Já ouviu falar de Mary Cassatt? Era uma impressionista de mão cheia. Isso, impressionismo, esse movimento recordista de valores em leilões. Mas, não por acaso, Mary Cassatt, apesar de ter exposto com os impressionistas, foi de seguida esquecida em França – e só ressuscitada numa recente exposição em Paris. Berthe Morrisot, outra impressionista, não foi absolutamente esquecida mas anda lá perto.
E Louise Vigée-Le Brun, toca algum sino? É só uma retratista genial setecentista, com as figuras mais modernas, fluídas e interessantes que eu conheço antes da arte contemporânea, só com Ingrés (e mesmo assim) e John Singer Sargeant no mesmo patamar. Esta vossa amiga, que sempre foi consumidora de livros de arte e de história de arte, logo em versão de irritante adolescente, não se recorda de ter tropeçado em Louise Vigée-Le Brun até estar bem na idade adulta (e aí, tenho ideia, tropecei durante a leitura de um romance histórico, não em nenhum dos tais livros de arte).
O buraco negro (de prestígio e reconhecimento de qualidade da obra) para onde nos atiraram é de tal ordem que é comummente aceite que um bom investimento em arte é arte produzida por mulheres – porque ainda não alcançou o preço que a qualidade e a artista merecem; donde, há grande potencial de valorização.
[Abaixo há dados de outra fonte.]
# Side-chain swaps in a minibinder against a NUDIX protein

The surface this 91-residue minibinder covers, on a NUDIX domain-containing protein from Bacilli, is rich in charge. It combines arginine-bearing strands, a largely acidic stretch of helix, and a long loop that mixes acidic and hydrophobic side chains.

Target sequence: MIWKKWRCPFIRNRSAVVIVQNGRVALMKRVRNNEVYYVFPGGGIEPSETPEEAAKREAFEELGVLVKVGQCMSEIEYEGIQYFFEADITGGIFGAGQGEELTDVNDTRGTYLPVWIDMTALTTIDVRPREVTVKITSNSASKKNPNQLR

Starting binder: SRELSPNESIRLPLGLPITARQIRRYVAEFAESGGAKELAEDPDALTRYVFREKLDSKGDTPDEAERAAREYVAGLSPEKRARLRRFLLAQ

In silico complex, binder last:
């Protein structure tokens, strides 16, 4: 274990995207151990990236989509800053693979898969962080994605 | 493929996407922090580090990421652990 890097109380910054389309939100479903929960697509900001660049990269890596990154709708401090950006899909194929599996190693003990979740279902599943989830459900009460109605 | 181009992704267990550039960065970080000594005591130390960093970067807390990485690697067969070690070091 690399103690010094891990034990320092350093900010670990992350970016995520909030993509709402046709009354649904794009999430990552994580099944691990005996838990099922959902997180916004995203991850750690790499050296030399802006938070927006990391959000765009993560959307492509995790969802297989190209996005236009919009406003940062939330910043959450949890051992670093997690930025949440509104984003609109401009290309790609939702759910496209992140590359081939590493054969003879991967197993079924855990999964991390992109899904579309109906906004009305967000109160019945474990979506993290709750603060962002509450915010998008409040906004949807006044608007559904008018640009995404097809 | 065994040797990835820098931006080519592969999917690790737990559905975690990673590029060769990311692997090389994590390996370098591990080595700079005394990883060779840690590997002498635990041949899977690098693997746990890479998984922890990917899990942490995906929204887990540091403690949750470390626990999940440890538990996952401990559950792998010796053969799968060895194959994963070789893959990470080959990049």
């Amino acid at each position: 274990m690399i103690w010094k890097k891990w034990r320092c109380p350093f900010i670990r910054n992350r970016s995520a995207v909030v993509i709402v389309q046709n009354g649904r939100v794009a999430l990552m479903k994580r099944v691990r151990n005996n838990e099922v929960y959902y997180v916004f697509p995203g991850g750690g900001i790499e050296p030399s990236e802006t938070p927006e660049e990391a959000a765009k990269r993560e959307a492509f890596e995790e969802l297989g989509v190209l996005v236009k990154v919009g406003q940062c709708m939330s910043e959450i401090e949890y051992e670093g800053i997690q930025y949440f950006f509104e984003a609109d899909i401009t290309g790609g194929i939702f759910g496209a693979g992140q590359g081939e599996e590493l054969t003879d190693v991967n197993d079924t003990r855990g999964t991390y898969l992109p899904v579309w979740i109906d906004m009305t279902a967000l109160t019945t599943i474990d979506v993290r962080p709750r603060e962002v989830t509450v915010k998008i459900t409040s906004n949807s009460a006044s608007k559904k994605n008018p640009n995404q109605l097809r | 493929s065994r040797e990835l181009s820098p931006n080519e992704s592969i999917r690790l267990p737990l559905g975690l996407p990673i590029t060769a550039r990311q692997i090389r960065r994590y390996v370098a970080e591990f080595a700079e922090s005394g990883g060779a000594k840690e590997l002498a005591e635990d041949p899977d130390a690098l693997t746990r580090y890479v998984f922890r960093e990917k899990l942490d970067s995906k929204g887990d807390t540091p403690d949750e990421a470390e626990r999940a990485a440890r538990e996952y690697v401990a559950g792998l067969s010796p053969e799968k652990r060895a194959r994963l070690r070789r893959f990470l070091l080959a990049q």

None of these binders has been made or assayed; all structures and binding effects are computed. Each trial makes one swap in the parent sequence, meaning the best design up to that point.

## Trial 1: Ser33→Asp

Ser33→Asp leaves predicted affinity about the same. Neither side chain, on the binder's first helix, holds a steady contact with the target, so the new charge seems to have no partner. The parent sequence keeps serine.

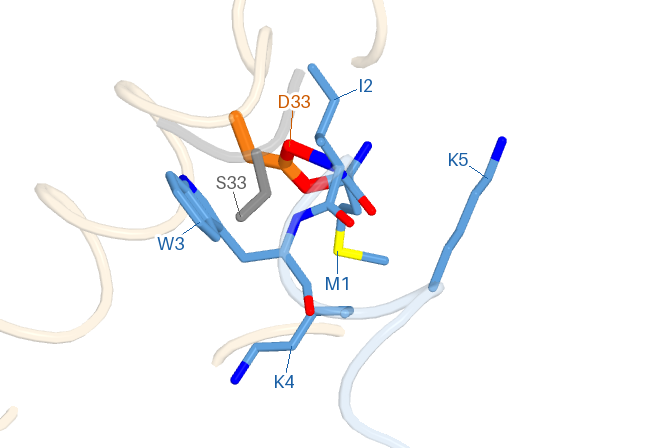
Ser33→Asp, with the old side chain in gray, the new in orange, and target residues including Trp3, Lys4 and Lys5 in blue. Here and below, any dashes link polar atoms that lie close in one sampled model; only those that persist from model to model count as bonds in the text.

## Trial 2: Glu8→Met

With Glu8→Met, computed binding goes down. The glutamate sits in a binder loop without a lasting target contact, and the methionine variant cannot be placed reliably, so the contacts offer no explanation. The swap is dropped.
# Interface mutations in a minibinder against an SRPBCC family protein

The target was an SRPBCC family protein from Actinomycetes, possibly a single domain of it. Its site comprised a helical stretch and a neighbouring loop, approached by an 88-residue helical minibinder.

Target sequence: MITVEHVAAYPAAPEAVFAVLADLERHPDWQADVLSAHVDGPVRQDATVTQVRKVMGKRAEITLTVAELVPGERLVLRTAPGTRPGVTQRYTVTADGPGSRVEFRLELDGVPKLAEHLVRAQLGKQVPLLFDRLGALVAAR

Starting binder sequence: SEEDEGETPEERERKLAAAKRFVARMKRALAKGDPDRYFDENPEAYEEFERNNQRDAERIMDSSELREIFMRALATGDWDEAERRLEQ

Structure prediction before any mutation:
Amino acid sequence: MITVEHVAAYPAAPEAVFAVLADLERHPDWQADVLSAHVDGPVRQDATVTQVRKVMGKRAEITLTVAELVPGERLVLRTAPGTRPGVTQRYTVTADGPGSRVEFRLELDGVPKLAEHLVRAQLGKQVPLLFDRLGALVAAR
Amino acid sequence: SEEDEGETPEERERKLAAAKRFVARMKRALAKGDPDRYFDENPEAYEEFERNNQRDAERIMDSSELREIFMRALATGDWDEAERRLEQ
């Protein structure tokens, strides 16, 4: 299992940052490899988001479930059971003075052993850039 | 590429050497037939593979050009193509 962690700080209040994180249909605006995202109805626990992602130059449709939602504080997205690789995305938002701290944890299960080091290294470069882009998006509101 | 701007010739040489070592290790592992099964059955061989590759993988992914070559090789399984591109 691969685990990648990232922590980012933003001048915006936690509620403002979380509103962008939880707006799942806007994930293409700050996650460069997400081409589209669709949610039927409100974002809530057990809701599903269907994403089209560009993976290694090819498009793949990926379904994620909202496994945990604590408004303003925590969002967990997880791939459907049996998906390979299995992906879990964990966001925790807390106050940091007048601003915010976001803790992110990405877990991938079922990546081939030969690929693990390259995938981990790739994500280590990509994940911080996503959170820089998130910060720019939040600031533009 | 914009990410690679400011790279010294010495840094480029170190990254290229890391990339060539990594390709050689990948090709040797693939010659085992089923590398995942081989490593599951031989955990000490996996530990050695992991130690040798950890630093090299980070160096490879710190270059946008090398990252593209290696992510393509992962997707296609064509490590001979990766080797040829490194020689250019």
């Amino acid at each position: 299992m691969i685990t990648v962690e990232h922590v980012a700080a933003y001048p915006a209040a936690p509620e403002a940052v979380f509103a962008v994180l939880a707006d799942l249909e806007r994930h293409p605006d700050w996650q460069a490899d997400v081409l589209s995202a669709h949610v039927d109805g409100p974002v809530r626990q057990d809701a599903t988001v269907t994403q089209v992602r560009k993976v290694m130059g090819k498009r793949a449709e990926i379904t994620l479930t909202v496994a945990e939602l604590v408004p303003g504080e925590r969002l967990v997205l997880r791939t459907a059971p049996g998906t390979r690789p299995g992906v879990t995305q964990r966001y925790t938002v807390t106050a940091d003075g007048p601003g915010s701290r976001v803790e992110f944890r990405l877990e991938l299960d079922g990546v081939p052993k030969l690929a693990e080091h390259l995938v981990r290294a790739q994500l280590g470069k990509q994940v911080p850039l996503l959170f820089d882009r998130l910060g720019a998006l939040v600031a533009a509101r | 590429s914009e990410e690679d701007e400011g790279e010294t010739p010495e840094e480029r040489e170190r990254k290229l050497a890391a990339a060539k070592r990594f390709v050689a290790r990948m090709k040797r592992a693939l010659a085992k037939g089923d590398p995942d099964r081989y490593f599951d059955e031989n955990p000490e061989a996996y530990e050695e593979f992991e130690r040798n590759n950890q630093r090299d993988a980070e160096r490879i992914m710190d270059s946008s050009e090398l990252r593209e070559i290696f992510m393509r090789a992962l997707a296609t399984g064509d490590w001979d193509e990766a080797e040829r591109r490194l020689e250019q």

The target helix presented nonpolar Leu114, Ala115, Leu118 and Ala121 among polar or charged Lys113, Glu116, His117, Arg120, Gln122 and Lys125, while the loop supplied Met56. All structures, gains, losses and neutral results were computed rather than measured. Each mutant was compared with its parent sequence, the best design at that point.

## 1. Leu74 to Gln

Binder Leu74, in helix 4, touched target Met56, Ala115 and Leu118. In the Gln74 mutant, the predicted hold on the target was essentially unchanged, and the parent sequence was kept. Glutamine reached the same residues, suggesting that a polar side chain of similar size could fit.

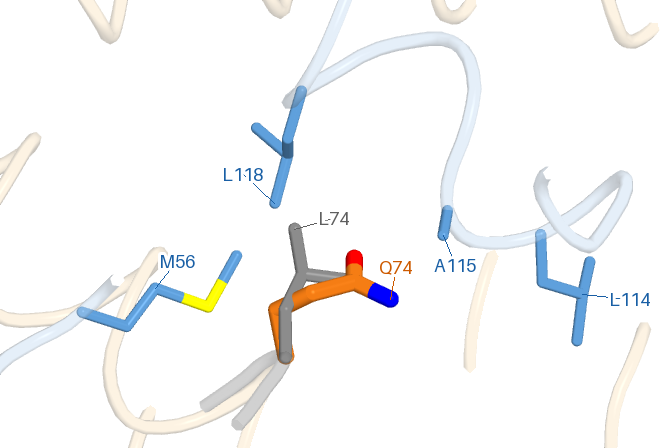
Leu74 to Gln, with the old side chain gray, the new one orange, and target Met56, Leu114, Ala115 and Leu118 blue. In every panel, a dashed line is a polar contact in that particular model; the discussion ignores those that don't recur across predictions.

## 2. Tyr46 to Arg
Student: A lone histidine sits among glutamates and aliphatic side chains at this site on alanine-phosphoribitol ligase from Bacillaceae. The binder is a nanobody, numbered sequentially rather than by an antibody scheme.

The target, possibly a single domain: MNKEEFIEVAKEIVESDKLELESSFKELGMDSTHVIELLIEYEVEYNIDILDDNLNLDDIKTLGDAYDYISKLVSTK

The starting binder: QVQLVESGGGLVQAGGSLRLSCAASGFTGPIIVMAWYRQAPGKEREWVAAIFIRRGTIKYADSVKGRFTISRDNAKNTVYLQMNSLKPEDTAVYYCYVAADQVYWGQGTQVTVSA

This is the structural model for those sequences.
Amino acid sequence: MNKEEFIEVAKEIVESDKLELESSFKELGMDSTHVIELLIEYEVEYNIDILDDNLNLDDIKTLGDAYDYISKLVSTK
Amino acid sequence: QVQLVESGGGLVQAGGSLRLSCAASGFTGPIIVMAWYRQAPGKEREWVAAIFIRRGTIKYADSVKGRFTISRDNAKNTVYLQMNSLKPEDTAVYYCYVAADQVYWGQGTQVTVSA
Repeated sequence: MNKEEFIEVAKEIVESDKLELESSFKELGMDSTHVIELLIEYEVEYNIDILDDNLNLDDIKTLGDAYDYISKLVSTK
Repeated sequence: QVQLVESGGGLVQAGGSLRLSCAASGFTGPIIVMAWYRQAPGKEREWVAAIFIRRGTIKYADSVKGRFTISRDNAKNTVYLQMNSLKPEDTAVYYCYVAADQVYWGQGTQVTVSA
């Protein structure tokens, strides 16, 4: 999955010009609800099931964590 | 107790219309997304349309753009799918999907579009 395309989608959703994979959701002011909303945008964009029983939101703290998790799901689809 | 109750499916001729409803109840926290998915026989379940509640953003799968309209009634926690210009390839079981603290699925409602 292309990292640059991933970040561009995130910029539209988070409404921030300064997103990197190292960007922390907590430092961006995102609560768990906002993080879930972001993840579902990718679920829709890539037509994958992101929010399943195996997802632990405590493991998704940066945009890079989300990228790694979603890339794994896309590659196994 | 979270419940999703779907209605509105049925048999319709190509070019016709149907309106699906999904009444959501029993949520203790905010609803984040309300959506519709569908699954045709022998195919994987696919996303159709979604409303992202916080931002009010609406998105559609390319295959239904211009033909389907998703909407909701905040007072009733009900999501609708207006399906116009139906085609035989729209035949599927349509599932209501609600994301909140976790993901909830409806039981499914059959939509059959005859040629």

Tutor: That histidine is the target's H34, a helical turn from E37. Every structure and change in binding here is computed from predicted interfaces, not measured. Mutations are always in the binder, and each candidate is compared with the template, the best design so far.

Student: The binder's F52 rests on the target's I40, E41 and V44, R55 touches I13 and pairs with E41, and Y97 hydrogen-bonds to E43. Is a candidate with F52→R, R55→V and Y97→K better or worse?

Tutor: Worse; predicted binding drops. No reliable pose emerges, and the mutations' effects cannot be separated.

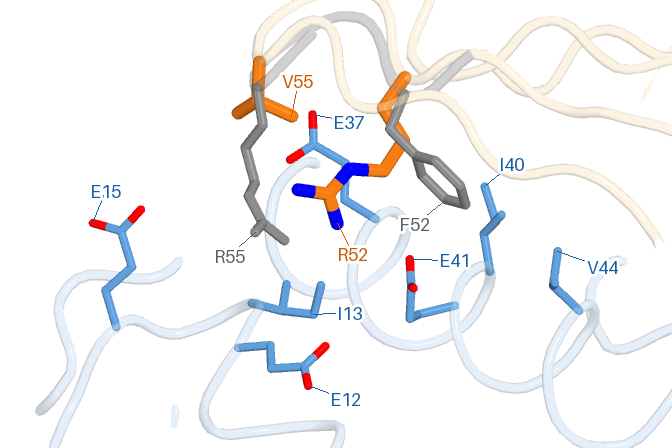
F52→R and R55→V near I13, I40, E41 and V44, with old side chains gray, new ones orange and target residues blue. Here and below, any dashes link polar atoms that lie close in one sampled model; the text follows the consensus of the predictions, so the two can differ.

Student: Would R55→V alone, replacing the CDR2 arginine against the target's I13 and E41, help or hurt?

Um ótimo investimento de longo prazo.
Sucede, meus caros, que as mulheres, tal como os homens, têm vidas para sustentar no imediato, não apenas daqui a umas décadas. No ano passado, numa visita de trabalho à Unit London, galeria com métodos comerciais muito agressivos (para o mercado da arte, e que, francamente, só podem ser acolhidos e valorizados por quem não sabe o que está a fazer) reparei que nos artistas (é como quem diz) representados só tinham duas mulheres. Perguntei por que razão. Um dos donos ficou estupefacto: no mundo depois da marcha das mulheres em Washington nunca lhe tinha ocorrido que haveria estranheza em tal discrepância.
Nem toda a gente compra arte, mas muita gente visita exposições e museus. Pelo que nos cabe usar – outra vez – o poder de consumidor@s para exigir que artistas femininas sejam mostradas, exibidas e relevadas. A Tate, em Inglaterra, está a apostar em compras paritárias de obras de arte. Mais se seguirão, se protestarmos. Desde logo porque mais mulheres nas luzes tem efeito de contágio para todas: combate a ideia de que o espaço público e mediático é o domínio dos homens, e as grandes concretizações têm sempre assinatura masculina.
(Esta série irá continuar, com o apagamento das mulheres noutras bandas profissionais e mediáticas.)